=== Task statement ===
Retype, word for word, each line between the lines holding "The target, ribonuclease" and "16, 4: 009867979780929602952890094991271009938003660049", inclusive, and leave the rest of the data alone.

──────

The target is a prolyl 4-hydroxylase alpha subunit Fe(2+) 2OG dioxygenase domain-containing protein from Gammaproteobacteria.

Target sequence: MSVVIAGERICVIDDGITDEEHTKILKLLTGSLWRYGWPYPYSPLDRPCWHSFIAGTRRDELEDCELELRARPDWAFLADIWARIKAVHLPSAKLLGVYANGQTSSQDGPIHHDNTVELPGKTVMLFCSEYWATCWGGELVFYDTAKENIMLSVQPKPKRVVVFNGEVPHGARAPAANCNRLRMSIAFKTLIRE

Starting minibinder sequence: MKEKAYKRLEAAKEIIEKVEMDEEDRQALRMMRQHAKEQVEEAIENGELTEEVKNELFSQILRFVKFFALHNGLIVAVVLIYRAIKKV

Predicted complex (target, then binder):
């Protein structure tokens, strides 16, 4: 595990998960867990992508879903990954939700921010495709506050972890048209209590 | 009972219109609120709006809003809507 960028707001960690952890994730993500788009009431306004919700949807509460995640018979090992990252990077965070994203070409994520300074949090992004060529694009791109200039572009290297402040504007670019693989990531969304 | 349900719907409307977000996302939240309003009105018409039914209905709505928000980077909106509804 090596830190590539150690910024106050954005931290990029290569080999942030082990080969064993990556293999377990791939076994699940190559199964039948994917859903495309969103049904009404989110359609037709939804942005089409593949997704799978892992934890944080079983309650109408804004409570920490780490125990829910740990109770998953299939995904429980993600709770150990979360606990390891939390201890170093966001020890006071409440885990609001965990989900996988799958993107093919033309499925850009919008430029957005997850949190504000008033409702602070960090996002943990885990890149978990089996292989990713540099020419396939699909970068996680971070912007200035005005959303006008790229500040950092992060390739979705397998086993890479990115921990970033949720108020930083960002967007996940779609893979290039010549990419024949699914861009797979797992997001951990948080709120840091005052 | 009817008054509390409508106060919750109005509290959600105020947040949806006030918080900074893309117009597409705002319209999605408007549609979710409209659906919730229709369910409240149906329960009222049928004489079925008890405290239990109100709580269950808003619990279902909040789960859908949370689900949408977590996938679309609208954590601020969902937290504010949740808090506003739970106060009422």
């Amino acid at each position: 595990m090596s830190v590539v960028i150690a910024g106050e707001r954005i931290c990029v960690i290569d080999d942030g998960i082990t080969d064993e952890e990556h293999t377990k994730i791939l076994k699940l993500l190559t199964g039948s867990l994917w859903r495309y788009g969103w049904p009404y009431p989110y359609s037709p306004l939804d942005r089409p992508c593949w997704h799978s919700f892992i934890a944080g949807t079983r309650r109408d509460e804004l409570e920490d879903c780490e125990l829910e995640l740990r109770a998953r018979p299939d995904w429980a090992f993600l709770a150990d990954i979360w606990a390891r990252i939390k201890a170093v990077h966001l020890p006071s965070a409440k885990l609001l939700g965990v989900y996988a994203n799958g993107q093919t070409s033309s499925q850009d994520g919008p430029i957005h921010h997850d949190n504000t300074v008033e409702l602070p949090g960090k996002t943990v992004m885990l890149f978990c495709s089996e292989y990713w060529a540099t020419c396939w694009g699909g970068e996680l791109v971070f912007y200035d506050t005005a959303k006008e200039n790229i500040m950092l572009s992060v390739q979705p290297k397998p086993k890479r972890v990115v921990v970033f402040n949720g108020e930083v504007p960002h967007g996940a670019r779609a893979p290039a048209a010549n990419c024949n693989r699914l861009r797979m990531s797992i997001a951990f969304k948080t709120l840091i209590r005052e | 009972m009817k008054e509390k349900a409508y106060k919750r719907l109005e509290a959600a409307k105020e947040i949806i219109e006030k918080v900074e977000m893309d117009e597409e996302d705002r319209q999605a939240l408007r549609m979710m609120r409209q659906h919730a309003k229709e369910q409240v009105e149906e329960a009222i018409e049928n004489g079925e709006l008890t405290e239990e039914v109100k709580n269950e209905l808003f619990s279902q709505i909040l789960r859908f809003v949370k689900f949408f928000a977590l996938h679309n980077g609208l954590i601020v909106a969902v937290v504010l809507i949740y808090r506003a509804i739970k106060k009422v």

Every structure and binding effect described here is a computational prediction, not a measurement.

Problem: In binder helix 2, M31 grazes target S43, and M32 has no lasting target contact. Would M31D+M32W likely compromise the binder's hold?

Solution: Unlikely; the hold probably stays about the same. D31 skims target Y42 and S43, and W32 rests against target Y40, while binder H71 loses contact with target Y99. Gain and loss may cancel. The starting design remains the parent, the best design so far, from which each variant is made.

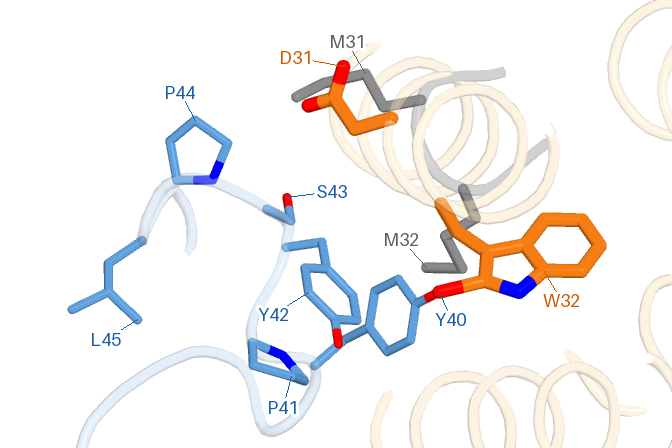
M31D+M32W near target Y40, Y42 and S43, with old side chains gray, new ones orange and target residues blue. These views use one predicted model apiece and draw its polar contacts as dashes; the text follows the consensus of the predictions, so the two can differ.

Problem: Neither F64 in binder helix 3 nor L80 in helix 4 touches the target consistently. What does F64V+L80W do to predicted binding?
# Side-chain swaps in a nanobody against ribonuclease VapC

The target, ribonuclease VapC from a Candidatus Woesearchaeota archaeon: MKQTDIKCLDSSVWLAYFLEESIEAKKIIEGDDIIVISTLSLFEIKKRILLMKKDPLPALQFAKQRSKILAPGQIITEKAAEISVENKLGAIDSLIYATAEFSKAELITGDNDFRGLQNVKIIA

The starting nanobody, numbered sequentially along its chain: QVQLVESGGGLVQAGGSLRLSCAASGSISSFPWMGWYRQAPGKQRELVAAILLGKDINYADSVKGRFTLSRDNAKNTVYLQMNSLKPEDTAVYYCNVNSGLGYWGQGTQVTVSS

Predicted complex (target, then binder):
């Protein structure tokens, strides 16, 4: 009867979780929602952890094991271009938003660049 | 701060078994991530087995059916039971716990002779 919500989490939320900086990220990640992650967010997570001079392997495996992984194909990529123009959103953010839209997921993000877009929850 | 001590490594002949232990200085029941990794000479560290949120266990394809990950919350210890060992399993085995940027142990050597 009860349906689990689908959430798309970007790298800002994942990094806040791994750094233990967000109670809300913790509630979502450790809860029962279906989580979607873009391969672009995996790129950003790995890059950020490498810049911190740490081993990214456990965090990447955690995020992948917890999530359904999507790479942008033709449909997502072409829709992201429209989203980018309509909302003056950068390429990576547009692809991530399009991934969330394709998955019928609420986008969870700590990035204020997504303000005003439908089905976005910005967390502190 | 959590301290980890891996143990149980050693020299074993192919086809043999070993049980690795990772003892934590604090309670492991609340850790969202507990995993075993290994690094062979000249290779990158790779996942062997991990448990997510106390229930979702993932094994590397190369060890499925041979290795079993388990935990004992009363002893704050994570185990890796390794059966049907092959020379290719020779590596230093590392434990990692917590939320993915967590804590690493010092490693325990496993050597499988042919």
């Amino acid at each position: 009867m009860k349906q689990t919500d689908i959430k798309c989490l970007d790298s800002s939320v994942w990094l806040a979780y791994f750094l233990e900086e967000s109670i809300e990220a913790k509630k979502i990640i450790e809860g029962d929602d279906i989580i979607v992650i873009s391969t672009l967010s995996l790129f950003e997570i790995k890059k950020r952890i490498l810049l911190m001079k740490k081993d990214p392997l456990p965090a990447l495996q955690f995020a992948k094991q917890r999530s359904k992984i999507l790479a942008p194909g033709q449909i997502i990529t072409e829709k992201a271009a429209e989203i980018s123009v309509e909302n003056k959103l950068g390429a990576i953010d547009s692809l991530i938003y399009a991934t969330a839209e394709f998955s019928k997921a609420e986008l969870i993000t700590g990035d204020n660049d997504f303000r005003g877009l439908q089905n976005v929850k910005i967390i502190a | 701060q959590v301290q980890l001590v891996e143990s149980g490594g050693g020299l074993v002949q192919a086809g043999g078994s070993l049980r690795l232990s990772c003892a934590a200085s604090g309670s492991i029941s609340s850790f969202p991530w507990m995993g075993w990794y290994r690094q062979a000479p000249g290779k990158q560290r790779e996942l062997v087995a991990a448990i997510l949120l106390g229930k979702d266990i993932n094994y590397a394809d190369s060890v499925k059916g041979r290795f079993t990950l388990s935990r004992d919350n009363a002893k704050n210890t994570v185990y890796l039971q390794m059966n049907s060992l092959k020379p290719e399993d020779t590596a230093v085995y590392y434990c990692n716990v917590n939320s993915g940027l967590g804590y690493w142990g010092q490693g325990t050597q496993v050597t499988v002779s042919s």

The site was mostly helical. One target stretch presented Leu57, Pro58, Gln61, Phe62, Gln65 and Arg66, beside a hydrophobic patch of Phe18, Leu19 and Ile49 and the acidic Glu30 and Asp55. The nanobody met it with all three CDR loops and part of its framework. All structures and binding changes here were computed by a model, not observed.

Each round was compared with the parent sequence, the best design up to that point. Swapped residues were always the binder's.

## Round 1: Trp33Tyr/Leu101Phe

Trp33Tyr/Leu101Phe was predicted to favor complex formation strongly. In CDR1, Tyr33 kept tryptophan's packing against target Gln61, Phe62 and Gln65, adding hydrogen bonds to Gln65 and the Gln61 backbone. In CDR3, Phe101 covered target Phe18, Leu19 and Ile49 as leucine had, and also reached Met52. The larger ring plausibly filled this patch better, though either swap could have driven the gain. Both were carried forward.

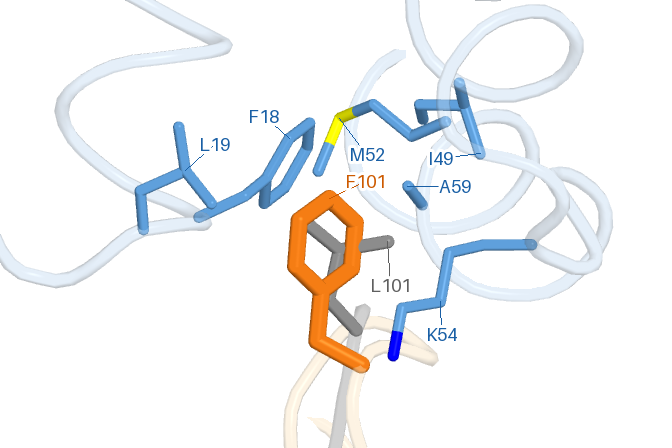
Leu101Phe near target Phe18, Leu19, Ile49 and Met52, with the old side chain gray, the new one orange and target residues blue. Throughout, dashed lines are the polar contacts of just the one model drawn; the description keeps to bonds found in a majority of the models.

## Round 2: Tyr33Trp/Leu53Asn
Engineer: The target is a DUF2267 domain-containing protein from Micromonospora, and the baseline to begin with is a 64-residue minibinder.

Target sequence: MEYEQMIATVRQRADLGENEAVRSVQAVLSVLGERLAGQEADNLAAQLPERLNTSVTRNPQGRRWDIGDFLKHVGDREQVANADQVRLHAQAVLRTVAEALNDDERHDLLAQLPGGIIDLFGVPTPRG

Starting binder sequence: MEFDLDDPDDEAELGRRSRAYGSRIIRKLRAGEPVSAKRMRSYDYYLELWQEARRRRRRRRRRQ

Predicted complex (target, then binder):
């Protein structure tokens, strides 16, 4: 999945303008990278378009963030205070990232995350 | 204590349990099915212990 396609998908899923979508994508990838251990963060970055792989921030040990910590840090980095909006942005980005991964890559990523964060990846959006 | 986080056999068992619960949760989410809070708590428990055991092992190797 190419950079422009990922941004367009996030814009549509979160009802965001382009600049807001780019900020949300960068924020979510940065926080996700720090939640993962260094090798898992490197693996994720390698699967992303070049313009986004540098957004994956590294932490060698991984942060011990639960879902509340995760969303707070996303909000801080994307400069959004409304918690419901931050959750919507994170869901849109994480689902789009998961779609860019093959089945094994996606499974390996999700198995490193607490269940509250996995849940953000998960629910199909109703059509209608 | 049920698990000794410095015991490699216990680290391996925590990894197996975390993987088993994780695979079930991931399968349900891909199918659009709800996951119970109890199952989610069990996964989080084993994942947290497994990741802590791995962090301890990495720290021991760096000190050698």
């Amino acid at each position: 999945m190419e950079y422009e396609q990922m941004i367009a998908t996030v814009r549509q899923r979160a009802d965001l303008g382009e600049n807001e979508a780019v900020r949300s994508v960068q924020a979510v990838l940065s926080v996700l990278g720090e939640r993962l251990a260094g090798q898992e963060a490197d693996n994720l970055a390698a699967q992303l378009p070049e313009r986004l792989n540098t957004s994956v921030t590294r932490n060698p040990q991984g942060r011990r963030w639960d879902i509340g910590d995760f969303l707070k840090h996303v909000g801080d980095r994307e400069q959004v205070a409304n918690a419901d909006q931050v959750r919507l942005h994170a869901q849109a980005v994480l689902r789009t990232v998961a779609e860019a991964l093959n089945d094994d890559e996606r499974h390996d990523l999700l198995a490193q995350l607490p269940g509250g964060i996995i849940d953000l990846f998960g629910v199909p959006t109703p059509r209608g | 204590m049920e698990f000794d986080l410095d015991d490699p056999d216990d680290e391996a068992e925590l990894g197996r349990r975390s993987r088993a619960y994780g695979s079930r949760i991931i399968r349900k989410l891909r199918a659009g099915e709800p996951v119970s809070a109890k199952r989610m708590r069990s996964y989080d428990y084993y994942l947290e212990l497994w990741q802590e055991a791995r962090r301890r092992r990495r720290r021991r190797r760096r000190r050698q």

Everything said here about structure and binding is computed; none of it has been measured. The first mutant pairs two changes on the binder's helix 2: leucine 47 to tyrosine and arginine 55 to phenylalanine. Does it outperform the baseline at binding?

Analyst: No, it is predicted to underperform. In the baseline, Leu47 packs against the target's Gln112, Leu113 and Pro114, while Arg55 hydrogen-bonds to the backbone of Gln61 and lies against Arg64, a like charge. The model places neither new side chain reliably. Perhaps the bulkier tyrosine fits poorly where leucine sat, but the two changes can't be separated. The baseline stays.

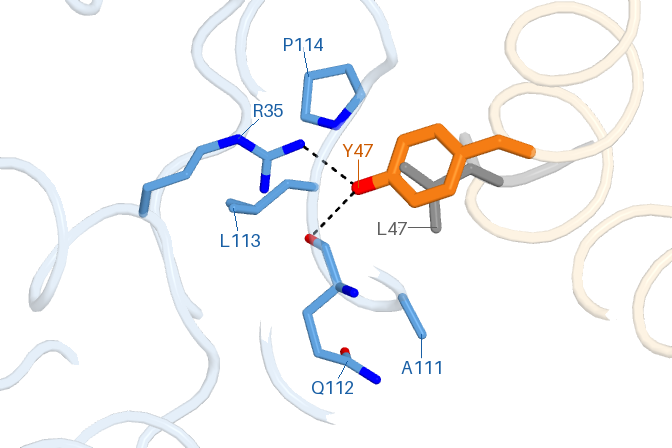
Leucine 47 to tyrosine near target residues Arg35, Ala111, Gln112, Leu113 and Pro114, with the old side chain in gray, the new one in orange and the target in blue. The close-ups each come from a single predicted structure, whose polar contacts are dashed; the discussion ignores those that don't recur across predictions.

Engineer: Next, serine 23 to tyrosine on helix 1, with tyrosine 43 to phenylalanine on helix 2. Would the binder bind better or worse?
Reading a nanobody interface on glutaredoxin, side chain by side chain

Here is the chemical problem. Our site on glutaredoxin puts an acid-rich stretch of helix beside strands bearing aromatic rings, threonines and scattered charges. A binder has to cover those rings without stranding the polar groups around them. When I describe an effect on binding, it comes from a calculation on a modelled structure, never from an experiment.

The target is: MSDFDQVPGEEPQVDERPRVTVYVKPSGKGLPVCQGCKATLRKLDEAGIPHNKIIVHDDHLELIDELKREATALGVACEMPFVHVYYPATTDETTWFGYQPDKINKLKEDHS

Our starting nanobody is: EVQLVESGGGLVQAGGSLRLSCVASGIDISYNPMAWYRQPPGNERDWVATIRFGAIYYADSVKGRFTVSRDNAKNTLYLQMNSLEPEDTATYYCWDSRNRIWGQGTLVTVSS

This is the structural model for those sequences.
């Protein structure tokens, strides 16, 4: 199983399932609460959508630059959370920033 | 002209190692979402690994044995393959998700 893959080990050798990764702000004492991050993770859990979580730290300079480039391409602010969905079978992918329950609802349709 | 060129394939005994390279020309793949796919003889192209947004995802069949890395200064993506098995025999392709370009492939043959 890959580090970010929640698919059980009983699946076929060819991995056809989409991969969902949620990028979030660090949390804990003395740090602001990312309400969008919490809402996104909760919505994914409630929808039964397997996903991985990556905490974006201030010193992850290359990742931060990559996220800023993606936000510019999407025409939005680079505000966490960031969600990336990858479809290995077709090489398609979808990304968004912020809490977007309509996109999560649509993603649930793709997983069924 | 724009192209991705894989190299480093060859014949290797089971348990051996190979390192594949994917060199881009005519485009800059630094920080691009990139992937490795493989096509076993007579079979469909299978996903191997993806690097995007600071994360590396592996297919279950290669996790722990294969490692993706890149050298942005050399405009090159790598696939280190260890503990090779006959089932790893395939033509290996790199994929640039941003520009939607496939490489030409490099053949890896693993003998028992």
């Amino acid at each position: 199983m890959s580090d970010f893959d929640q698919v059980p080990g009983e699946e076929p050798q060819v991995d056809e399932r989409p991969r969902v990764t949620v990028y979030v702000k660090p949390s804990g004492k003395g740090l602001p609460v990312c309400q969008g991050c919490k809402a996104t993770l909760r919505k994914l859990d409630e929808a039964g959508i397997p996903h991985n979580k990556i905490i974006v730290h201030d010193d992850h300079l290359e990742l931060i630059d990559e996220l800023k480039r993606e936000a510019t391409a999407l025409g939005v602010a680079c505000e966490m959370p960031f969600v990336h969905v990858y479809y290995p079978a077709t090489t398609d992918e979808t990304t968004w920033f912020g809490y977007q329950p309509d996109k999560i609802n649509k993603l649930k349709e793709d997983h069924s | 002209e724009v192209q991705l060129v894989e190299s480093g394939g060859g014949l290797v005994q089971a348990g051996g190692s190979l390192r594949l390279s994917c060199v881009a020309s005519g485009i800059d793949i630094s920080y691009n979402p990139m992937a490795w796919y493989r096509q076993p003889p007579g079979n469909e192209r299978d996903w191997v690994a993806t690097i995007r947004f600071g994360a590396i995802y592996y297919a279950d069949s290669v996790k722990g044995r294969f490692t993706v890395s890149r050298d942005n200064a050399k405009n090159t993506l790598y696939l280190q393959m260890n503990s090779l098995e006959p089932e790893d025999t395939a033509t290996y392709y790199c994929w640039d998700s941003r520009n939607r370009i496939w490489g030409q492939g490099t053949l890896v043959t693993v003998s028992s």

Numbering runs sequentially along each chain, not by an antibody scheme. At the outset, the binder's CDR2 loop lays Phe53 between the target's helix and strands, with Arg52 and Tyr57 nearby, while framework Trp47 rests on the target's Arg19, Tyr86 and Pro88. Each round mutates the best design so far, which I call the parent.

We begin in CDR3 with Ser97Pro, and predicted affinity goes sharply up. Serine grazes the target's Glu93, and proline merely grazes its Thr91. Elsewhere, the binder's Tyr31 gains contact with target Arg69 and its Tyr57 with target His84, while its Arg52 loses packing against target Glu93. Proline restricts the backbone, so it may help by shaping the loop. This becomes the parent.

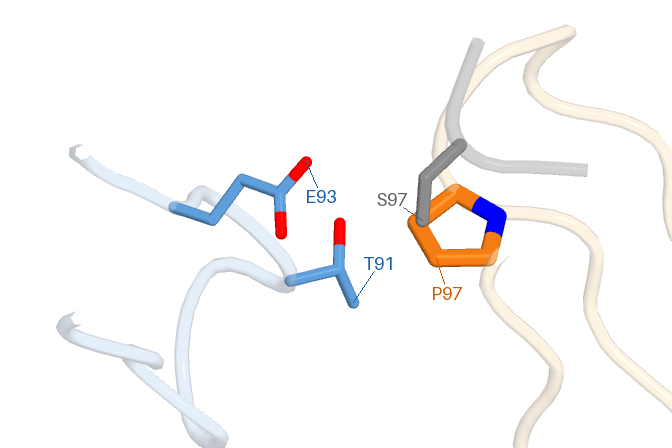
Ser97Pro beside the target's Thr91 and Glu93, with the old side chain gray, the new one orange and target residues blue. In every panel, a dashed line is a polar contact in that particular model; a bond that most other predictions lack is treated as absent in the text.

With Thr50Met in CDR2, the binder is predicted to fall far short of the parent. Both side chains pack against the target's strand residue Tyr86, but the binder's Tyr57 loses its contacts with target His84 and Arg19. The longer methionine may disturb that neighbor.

──────

=== Answer box ===
The target, ribonuclease VapC from a Candidatus Woesearchaeota archaeon: MKQTDIKCLDSSVWLAYFLEESIEAKKIIEGDDIIVISTLSLFEIKKRILLMKKDPLPALQFAKQRSKILAPGQIITEKAAEISVENKLGAIDSLIYATAEFSKAELITGDNDFRGLQNVKIIA

The starting nanobody, numbered sequentially along its chain: QVQLVESGGGLVQAGGSLRLSCAASGSISSFPWMGWYRQAPGKQRELVAAILLGKDINYADSVKGRFTLSRDNAKNTVYLQMNSLKPEDTAVYYCNVNSGLGYWGQGTQVTVSS

Predicted complex (target, then binder):
């Protein structure tokens, strides 16, 4: 009867979780929602952890094991271009938003660049 | 701060078994991530087995059916039971716990002779 919500989490939320900086990220990640992650967010997570001079392997495996992984194909990529123009959103953010839209997921993000877009929850 | 001590490594002949232990200085029941990794000479560290949120266990394809990950919350210890060992399993085995940027142990050597 009860349906689990689908959430798309970007790298800002994942990094806040791994750094233990967000109670809300913790509630979502450790809860029962279906989580979607873009391969672009995996790129950003790995890059950020490498810049911190740490081993990214456990965090990447955690995020992948917890999530359904999507790479942008033709449909997502072409829709992201429209989203980018309509909302003056950068390429990576547009692809991530399009991934969330394709998955019928609420986008969870700590990035204020997504303000005003439908089905976005910005967390502190 | 959590301290980890891996143990149980050693020299074993192919086809043999070993049980690795990772003892934590604090309670492991609340850790969202507990995993075993290994690094062979000249290779990158790779996942062997991990448990997510106390229930979702993932094994590397190369060890499925041979290795079993388990935990004992009363002893704050994570185990890796390794059966049907092959020379290719020779590596230093590392434990990692917590939320993915967590804590690493010092490693325990496993050597499988042919």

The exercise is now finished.